Garber S J, Mathieson J R, Cooperberg P L, MacFarlane J K
Department of Radiology, St Pauls Hospital, Vancouver, BC, Canada.
J Vasc Interv Radiol. 1994 Mar-Apr;5(2):295-8. doi: 10.1016/s1051-0443(94)71486-x.
The authors analyzed the safety and efficacy of transperitoneal percutaneous cholecystostomy (PC) in patients with acute cholecystitis.

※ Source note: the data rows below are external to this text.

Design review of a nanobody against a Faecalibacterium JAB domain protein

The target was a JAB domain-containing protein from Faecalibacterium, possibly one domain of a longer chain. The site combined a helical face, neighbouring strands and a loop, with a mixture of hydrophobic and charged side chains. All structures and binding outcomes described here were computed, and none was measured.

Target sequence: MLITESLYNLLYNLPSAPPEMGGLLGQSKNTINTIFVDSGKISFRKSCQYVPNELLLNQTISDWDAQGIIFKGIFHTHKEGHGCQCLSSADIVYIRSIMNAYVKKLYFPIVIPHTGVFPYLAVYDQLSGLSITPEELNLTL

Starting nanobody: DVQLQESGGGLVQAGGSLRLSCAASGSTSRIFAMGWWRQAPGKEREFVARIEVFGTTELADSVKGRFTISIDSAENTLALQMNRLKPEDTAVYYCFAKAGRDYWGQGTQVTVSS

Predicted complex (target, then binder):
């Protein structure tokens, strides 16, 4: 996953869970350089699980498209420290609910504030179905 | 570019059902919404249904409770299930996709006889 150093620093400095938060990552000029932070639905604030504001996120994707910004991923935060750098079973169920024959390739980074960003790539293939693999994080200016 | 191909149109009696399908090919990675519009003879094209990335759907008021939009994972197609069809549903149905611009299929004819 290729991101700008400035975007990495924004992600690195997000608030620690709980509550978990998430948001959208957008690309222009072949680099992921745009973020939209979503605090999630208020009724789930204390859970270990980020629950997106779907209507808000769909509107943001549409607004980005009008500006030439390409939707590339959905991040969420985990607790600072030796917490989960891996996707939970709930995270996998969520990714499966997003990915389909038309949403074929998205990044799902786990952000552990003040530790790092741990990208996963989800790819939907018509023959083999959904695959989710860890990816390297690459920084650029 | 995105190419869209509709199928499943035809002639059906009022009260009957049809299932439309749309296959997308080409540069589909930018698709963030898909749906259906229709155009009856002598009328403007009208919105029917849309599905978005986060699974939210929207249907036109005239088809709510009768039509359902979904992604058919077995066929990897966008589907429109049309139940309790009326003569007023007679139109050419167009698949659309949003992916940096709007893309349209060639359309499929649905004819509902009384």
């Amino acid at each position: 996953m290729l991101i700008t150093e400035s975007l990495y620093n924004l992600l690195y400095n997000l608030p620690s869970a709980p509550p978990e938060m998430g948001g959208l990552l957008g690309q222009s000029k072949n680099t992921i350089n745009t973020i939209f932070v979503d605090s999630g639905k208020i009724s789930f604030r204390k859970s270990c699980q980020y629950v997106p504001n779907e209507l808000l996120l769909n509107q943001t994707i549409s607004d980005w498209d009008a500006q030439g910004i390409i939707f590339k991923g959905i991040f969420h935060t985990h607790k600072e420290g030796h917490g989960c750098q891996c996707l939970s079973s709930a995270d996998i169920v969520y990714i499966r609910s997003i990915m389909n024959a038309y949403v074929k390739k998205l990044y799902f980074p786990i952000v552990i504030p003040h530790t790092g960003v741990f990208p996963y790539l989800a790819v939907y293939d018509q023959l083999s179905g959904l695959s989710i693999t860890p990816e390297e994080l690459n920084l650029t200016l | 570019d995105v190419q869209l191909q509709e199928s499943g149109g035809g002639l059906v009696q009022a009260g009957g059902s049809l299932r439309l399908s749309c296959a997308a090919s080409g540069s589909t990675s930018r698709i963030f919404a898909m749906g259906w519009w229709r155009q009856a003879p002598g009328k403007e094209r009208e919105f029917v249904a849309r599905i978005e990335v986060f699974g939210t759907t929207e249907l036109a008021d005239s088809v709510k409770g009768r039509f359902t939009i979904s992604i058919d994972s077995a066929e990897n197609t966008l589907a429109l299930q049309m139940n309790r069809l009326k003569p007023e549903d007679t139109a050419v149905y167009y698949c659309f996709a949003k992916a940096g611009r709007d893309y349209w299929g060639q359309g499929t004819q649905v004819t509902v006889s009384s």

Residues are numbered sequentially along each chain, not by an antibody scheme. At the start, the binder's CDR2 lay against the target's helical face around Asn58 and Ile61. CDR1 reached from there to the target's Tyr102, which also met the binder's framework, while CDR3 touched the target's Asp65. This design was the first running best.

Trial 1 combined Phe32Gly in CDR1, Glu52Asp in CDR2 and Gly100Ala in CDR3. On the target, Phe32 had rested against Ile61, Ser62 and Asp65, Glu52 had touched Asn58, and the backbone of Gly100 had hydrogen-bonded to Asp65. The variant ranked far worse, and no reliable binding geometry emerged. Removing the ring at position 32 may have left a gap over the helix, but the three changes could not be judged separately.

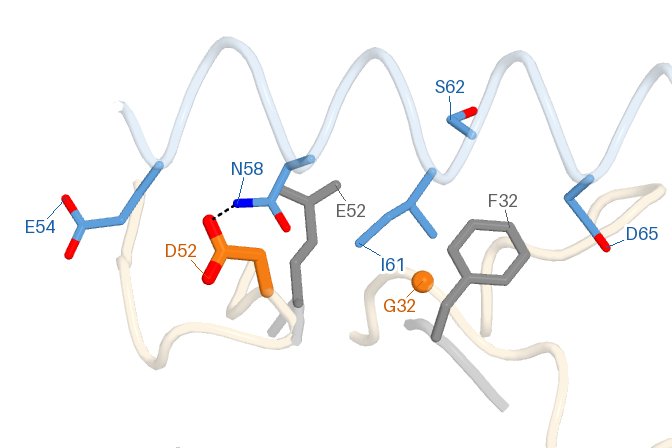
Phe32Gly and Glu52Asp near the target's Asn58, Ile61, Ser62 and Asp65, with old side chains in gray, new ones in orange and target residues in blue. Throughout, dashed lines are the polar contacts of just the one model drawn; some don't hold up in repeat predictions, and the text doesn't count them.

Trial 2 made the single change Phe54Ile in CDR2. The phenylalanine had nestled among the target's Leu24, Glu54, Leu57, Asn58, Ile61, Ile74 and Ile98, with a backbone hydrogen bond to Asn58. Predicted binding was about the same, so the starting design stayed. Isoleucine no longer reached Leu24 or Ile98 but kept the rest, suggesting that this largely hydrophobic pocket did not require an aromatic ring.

Thirty-four consecutive patients underwent transperitoneal PC for treatment of acute cholecystitis. A trocar technique was used for placement of the drainage catheter.

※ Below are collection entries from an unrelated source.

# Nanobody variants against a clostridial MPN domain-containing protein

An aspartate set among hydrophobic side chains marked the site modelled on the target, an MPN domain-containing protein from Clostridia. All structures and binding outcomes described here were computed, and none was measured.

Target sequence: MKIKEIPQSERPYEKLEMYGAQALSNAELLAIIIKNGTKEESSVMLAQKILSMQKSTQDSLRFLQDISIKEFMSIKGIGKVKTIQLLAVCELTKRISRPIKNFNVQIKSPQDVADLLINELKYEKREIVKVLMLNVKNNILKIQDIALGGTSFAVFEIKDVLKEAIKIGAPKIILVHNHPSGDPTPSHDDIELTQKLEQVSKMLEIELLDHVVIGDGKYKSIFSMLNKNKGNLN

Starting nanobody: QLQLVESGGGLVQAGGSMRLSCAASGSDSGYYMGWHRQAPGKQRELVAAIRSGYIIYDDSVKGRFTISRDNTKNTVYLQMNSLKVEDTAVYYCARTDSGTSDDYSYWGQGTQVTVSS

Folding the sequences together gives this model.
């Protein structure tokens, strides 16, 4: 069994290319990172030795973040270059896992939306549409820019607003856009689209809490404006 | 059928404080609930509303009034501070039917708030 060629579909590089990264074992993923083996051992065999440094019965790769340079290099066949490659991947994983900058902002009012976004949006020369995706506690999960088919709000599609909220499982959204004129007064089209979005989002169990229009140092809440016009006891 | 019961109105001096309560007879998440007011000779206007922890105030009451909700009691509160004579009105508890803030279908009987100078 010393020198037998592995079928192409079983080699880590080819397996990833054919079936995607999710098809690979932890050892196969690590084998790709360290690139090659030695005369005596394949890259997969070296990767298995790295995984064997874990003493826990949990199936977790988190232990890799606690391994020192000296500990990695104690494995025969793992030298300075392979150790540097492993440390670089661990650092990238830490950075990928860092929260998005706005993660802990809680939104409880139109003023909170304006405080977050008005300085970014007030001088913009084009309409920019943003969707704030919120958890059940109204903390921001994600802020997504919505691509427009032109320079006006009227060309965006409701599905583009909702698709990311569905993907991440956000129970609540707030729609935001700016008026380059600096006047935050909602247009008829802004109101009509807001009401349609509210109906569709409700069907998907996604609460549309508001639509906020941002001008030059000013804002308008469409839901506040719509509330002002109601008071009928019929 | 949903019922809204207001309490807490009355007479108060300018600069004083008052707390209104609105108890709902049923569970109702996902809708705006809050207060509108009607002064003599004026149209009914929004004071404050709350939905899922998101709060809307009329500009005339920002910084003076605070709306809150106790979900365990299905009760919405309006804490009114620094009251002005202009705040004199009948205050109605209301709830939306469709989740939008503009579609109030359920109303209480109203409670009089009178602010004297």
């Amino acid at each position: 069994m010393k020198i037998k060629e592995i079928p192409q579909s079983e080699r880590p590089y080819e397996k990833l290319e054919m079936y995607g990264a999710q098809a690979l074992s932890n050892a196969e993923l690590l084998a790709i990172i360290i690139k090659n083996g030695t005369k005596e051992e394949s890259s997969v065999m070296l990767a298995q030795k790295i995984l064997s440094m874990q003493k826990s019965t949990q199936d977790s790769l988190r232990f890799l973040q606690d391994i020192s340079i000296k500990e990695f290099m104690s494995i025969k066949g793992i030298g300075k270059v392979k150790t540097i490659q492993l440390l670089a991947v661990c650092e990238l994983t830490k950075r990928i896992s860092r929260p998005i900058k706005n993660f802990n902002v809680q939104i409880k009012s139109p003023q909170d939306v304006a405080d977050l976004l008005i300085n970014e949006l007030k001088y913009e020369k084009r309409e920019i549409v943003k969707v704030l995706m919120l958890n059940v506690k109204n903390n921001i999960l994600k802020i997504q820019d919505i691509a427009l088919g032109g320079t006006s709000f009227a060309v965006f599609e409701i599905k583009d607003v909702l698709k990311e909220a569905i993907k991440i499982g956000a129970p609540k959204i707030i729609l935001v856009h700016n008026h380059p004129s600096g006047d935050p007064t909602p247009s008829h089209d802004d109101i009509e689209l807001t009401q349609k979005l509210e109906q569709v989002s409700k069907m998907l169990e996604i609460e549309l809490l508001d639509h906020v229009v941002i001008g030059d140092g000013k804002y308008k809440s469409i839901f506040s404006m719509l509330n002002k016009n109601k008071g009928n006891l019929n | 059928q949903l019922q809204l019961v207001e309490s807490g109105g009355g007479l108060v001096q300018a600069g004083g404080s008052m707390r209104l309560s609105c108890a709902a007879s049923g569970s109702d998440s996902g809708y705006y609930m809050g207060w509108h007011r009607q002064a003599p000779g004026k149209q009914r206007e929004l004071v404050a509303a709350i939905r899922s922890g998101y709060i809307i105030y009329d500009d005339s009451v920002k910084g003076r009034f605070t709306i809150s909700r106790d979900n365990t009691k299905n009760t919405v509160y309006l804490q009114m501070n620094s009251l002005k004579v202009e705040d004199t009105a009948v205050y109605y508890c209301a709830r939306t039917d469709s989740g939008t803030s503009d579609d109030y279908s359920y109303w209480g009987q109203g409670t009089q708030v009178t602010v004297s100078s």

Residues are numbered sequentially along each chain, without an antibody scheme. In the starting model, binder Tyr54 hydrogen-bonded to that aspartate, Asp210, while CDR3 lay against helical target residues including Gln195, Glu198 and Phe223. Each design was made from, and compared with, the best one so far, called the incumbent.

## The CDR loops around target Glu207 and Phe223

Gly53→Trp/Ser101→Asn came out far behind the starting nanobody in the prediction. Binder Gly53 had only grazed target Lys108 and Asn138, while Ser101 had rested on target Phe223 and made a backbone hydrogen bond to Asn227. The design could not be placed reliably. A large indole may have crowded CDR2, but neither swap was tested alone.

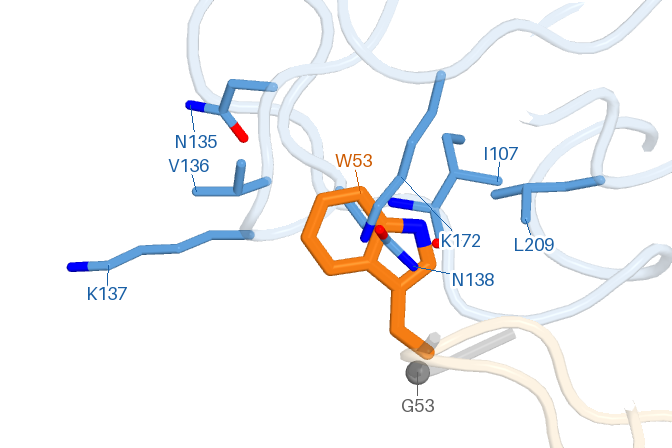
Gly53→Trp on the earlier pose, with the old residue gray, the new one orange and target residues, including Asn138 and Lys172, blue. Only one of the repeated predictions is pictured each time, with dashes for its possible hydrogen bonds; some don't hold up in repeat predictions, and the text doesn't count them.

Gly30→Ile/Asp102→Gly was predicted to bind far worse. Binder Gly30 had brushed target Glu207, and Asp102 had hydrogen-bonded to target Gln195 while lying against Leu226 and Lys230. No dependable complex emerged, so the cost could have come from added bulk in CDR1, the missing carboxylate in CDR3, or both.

PC was technically successful in all patients. In 27 (79%) of 34 patients, symptoms of acute cholecystitis resolved within 7 days. Minor complications occurred in two patients (5%). Both patients developed a hematoma adjacent to the gallbladder; these resolved without treatment. No cases of bile leak or bile peritonitis occurred.

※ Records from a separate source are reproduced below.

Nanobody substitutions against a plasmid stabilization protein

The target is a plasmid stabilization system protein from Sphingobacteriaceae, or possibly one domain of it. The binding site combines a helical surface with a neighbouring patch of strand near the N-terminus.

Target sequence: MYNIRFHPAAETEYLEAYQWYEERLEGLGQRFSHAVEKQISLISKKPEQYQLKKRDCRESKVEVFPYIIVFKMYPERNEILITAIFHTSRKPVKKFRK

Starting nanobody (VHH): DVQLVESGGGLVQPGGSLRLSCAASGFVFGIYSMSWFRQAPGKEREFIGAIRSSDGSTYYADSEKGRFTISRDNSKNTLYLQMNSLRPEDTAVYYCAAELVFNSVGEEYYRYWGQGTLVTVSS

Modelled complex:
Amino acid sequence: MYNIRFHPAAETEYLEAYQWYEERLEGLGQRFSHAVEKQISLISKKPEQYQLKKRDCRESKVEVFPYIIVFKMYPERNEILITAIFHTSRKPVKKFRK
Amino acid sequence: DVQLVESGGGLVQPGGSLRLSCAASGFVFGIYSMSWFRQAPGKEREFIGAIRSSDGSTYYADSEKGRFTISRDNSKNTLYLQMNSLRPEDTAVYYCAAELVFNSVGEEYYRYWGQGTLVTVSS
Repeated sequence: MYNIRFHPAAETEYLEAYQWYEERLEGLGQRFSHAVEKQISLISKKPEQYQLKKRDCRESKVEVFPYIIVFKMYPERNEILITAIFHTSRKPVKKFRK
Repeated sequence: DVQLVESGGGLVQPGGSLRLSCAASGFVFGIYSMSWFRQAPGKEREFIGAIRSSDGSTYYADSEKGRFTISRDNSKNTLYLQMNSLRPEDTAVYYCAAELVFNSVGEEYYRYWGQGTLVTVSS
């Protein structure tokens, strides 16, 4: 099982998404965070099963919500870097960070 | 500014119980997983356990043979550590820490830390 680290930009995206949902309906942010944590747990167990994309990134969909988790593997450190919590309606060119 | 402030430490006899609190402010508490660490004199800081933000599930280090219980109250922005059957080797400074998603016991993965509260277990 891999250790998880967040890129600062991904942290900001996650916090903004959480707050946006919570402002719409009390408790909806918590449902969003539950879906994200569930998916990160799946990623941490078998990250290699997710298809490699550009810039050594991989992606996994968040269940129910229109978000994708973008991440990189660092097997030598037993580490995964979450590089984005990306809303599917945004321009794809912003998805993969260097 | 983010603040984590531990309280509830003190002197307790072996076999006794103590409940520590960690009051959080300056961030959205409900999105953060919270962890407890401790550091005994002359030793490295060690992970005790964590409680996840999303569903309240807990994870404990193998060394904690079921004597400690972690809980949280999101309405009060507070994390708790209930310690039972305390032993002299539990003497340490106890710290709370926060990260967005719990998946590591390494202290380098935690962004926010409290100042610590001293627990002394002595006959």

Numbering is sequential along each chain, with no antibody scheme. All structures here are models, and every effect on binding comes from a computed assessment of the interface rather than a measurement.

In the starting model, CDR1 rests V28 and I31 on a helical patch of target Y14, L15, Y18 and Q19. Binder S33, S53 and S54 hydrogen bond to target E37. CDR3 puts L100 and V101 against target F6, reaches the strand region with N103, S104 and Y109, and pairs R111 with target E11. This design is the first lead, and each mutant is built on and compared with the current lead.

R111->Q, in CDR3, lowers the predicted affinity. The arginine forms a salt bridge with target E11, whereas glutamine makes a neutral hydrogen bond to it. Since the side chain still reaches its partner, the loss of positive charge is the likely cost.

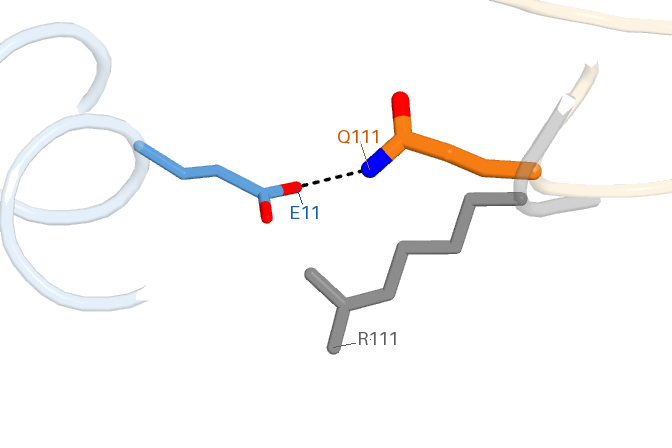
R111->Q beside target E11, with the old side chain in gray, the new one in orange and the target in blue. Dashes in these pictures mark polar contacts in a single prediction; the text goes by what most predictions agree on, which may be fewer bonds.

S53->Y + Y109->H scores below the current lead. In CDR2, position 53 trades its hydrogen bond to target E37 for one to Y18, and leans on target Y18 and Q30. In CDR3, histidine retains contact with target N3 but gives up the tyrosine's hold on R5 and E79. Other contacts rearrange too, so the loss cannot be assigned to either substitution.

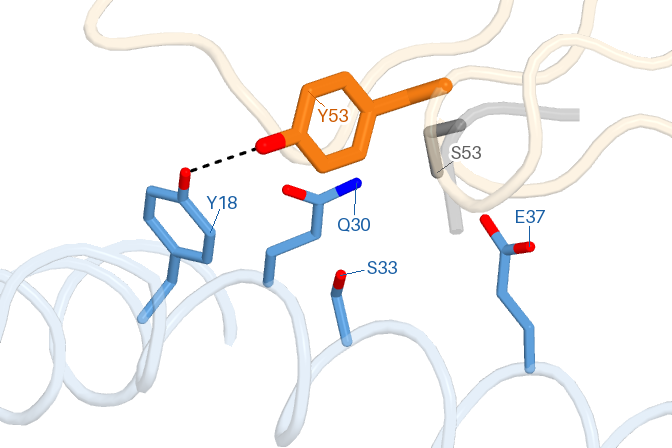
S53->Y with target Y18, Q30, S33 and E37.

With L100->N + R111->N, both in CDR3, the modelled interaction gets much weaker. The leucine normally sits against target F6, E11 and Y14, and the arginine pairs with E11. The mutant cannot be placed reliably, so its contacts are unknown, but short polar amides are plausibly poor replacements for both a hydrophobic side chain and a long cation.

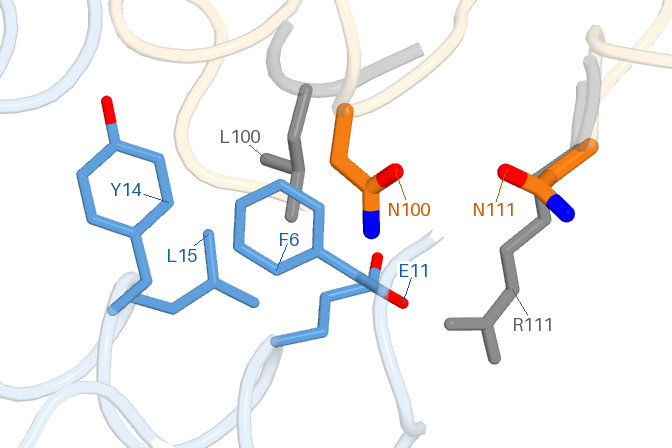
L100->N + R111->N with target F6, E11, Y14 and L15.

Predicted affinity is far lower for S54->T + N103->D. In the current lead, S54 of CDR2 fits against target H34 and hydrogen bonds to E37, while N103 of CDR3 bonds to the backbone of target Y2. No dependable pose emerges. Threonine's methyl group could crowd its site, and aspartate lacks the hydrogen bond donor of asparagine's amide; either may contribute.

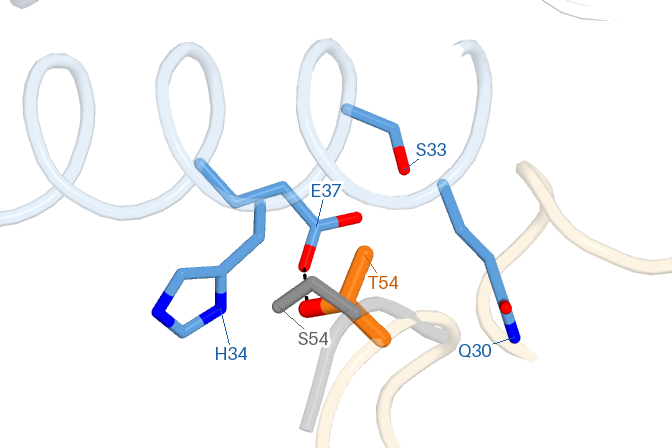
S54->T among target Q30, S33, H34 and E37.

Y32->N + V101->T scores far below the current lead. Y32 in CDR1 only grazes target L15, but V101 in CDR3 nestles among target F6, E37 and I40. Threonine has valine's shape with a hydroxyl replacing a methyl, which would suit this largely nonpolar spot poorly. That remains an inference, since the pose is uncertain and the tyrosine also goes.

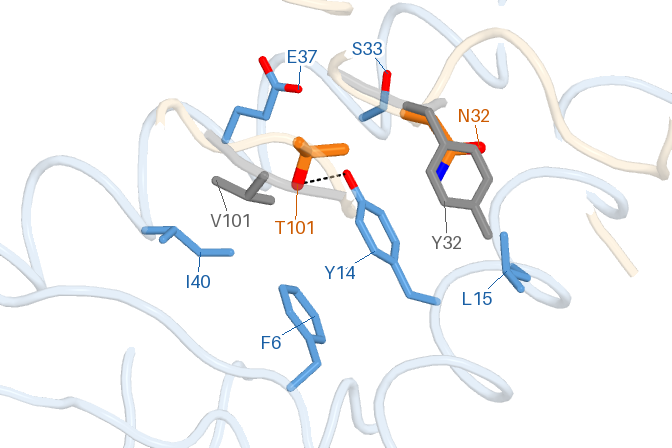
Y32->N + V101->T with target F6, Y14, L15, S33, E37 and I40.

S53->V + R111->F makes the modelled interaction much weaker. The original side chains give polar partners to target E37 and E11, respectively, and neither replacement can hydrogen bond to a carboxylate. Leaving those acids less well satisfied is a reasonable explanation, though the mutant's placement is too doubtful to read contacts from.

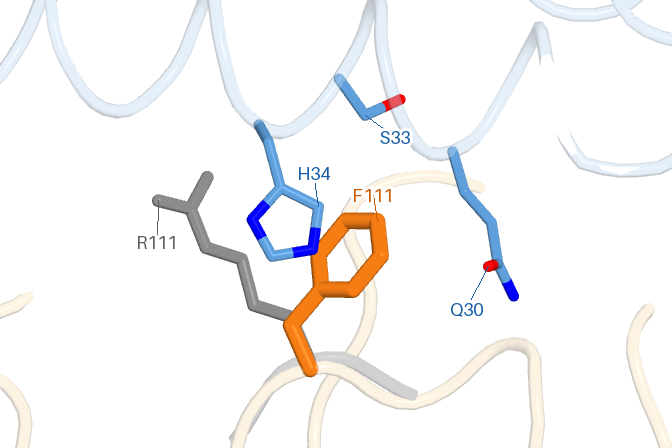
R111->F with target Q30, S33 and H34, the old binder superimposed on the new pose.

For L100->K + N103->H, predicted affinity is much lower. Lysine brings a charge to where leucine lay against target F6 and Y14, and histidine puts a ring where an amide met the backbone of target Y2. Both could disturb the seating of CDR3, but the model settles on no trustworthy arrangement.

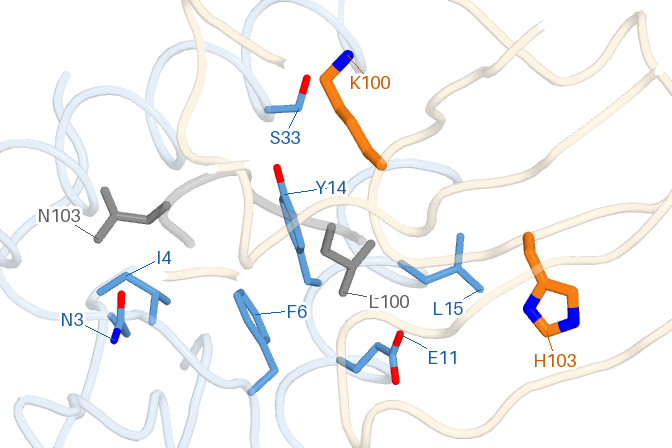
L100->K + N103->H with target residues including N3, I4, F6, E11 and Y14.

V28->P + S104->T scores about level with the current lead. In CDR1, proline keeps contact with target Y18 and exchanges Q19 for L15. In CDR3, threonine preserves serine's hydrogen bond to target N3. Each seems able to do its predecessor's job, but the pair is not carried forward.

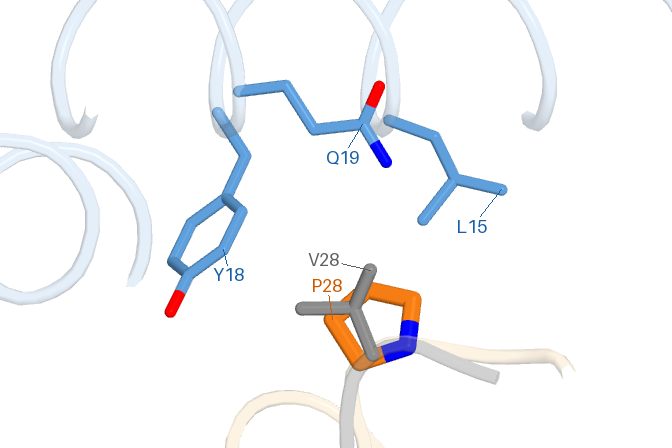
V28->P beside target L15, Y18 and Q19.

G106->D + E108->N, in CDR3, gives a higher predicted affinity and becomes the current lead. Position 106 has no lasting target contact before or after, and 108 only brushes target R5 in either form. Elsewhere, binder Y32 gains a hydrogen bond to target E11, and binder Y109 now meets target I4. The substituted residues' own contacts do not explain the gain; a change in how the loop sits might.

The transperitoneal route is safe and effective for PC.
作者分析了经皮经腹胆囊造瘘术(PC)治疗急性胆囊炎患者的安全性和有效性。
34例连续性患者接受经皮经腹胆囊造瘘术治疗急性胆囊炎。采用套管针技术放置引流导管。
所有患者的经皮经腹胆囊造瘘术在技术上均获成功。34例患者中的27例(79%)急性胆囊炎症状在7天内得到缓解。2例患者(5%)出现轻微并发症。两名患者均在胆囊旁出现血肿;这些血肿未经治疗自行消退。未发生胆漏或胆汁性腹膜炎病例。
经腹途径进行经皮经腹胆囊造瘘术是安全有效的。